HOFFMAN, J., files a dissenting opinion in which SPAETH, J., joins.

. The Controlled Substance, Drug, Device and Cosmetic Act, 35 P.S. § 780-113(a)(30) (Supp.1976), provides as follows:

“The following acts and the causing thereof within the Commonwealth are hereby [illegal]:
“Except as authorized by this act, the manufacture, delivery, or possession with intent to manufacture or deliver, a controlled substance by a person not registered under this act, or a practitioner not registered or licensed by the appropriate State board, or knowingly creating, delivering or possessing with intent to deliver, a counterfeit controlled substance.”

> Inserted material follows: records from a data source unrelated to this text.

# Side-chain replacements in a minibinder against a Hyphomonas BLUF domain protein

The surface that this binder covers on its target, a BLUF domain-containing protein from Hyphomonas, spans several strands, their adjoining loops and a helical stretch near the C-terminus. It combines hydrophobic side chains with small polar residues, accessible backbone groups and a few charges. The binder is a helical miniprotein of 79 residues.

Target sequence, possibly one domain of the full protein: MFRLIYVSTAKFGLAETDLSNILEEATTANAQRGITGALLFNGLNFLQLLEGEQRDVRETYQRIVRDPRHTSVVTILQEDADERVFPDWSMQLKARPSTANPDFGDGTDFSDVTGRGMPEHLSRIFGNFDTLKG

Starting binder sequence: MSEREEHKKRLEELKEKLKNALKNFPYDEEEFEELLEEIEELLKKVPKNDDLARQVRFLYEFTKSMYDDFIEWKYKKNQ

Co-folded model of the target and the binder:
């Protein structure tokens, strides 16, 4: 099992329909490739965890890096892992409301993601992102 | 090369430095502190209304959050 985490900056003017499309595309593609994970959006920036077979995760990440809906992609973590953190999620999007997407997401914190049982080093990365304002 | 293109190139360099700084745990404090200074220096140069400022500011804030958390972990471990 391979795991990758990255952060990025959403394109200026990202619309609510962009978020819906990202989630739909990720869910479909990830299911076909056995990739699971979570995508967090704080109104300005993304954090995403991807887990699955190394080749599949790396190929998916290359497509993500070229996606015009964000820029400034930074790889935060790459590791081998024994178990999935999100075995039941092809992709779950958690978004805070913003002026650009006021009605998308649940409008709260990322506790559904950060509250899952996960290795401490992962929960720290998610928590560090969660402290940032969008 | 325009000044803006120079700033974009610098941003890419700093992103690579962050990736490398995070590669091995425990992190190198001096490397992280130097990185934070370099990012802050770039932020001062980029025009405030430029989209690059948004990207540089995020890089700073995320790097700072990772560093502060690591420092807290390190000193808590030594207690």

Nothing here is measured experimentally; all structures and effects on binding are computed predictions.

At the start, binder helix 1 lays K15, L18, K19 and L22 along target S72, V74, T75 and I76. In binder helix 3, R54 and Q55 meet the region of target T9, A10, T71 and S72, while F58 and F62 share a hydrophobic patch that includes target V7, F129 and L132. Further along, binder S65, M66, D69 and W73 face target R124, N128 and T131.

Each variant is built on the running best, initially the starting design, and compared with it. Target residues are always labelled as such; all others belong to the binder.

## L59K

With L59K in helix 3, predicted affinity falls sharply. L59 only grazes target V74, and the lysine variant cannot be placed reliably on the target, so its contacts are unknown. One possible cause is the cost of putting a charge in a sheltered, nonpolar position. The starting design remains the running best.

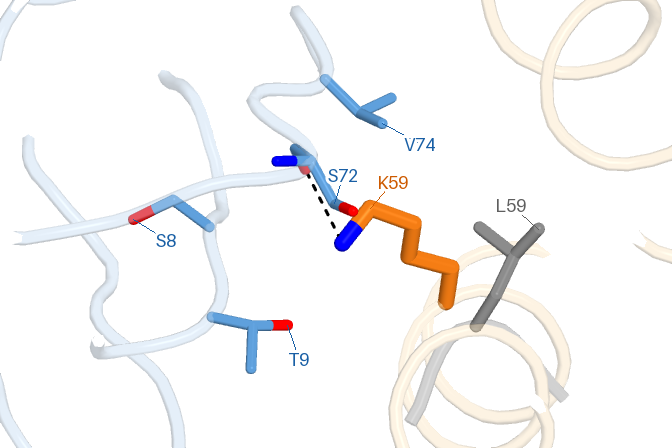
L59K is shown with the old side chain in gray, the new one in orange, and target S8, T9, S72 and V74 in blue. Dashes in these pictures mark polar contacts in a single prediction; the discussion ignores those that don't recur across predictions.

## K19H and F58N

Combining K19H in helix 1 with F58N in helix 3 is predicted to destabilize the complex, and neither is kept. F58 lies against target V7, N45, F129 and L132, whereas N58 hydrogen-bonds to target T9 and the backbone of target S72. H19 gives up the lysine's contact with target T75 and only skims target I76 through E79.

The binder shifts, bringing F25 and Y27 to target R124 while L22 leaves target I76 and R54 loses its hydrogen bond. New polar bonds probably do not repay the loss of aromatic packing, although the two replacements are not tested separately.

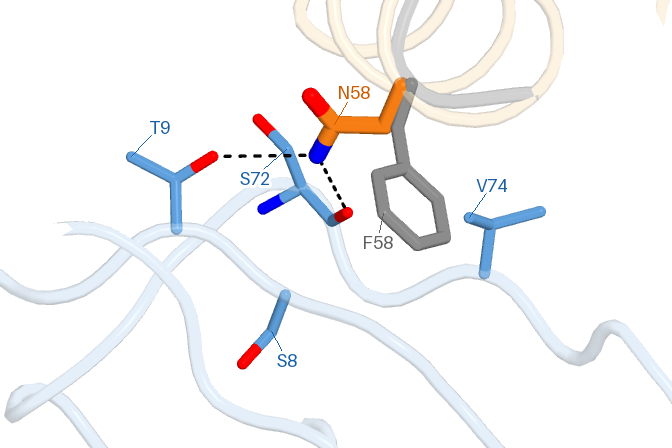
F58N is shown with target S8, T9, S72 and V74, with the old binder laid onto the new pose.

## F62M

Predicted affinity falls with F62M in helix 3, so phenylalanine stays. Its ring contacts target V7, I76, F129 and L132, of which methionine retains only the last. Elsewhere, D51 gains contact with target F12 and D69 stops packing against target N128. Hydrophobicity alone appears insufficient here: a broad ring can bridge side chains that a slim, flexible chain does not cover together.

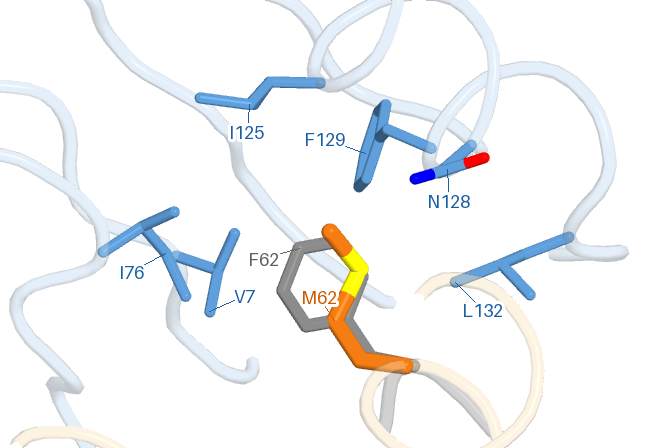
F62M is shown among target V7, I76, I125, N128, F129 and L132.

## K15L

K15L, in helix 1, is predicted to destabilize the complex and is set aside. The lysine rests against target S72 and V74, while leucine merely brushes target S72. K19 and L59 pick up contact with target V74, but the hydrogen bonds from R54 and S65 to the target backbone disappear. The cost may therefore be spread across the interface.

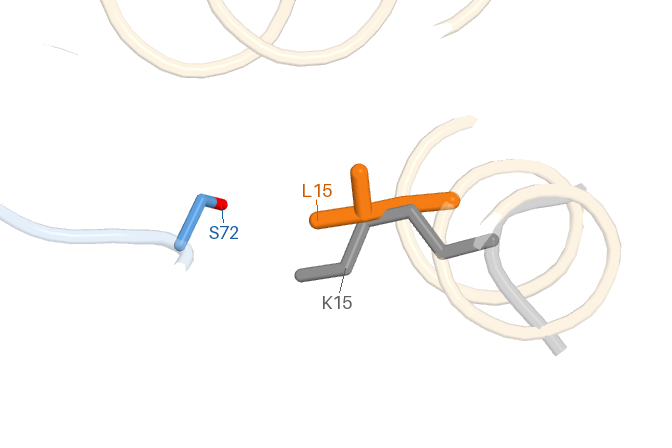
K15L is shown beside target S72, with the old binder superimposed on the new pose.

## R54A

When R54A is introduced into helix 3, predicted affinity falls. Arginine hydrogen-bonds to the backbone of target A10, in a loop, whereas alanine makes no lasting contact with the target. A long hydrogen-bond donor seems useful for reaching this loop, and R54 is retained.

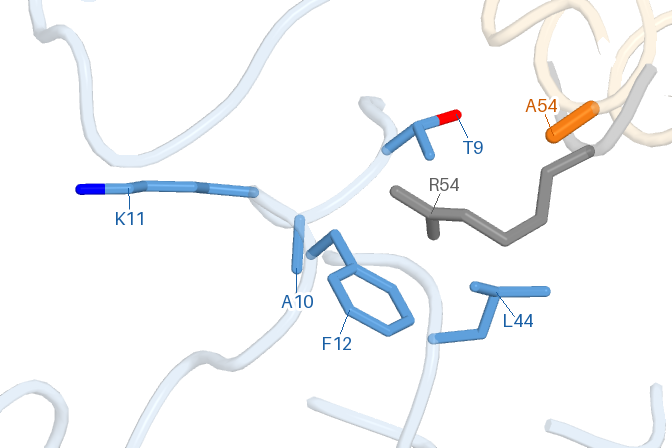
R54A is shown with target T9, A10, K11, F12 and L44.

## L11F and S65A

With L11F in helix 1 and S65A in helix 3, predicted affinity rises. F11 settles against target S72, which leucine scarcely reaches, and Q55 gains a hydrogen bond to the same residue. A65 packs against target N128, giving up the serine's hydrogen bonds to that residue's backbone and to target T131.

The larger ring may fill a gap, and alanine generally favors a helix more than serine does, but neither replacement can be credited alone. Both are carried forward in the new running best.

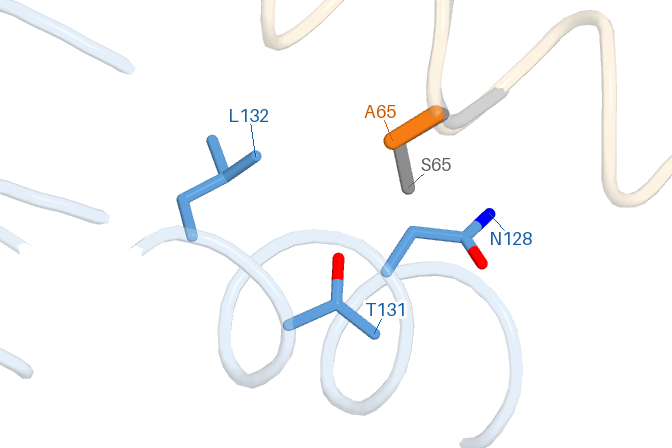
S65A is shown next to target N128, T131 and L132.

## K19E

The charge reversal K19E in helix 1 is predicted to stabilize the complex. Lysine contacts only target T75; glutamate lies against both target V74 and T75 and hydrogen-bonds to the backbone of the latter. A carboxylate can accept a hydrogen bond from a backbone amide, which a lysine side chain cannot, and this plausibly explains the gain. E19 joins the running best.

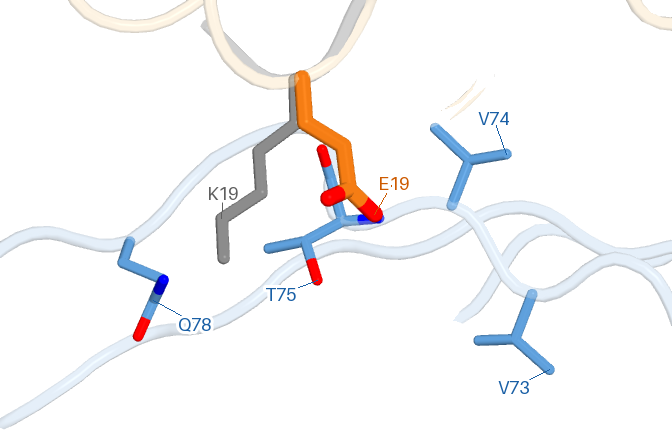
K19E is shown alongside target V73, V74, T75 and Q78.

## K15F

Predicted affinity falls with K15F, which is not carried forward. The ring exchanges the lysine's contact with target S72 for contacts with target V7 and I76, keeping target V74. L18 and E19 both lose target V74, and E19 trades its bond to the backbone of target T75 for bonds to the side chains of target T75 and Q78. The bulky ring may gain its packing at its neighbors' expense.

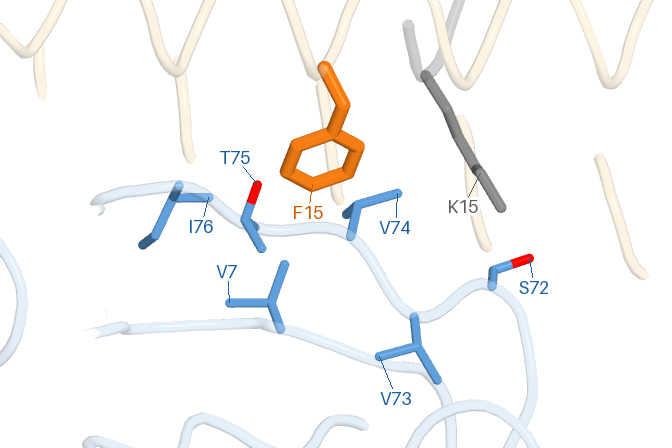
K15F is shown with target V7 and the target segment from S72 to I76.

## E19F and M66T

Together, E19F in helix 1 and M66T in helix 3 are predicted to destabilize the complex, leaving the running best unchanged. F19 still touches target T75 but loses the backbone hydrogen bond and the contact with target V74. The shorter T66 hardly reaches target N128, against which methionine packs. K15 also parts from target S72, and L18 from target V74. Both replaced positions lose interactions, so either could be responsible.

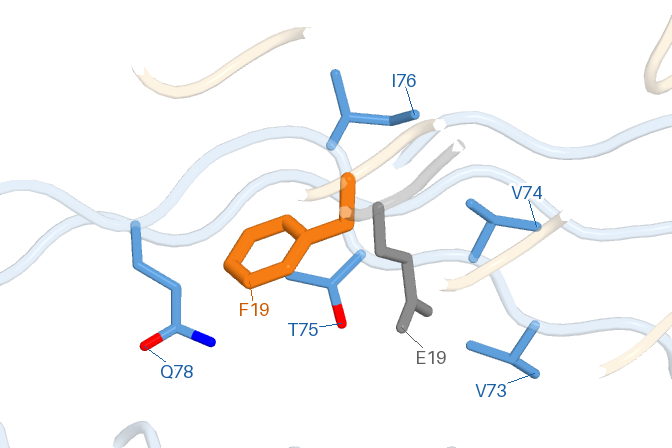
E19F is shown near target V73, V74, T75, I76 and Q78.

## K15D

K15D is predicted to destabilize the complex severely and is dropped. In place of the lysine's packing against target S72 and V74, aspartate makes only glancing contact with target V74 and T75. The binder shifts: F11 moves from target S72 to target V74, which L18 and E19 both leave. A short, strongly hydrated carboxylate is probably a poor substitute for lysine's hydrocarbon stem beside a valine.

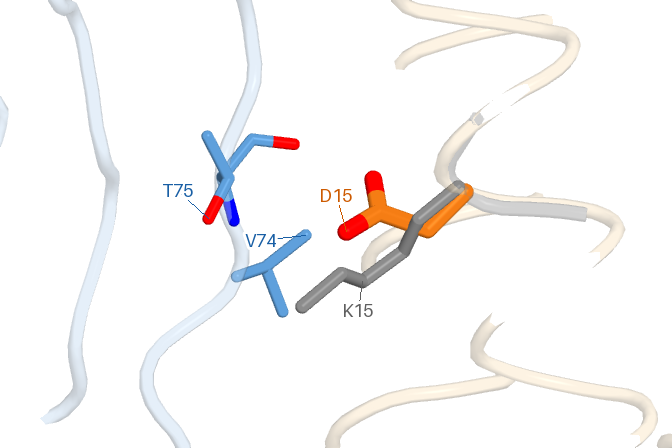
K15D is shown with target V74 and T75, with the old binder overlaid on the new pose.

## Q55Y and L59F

. Although the point has not been alluded to, we note in passing that “possession with intent to deliver” is a crime equally as serious as actual delivery of a controlled substance. See note 1, supra. We have already established that possession of a large quantity of drugs supports an inference that they were possessed with the intent to *560deliver. See, e. g., Commonwealth v. Cubler, 236 Pa.Super. 614, 346 A.2d 814 (1975). In the instant case, appellant possessed more than enough marijuana, morphine, and acid (presumably, LSD) to support an inference of intent to deliver beyond a reasonable doubt. Cf. The Controlled Substance, Drug, Device and Cosmetic Act, 35 P.S. § 780-113(a)(31) (Supp.1976). Hence, because there is no suggestion that Harrison had anything to do with appellant’s possession of such a large quantity of drugs, even if the Commonwealth had conceded that appellant was entrapped into the actual delivery of the drugs to Officer Suda, the trial court would have erred had it directed a verdict for appellant in this case. Therefore, those contentions of appellant that he was entitled to a directed verdict are obviously without merit.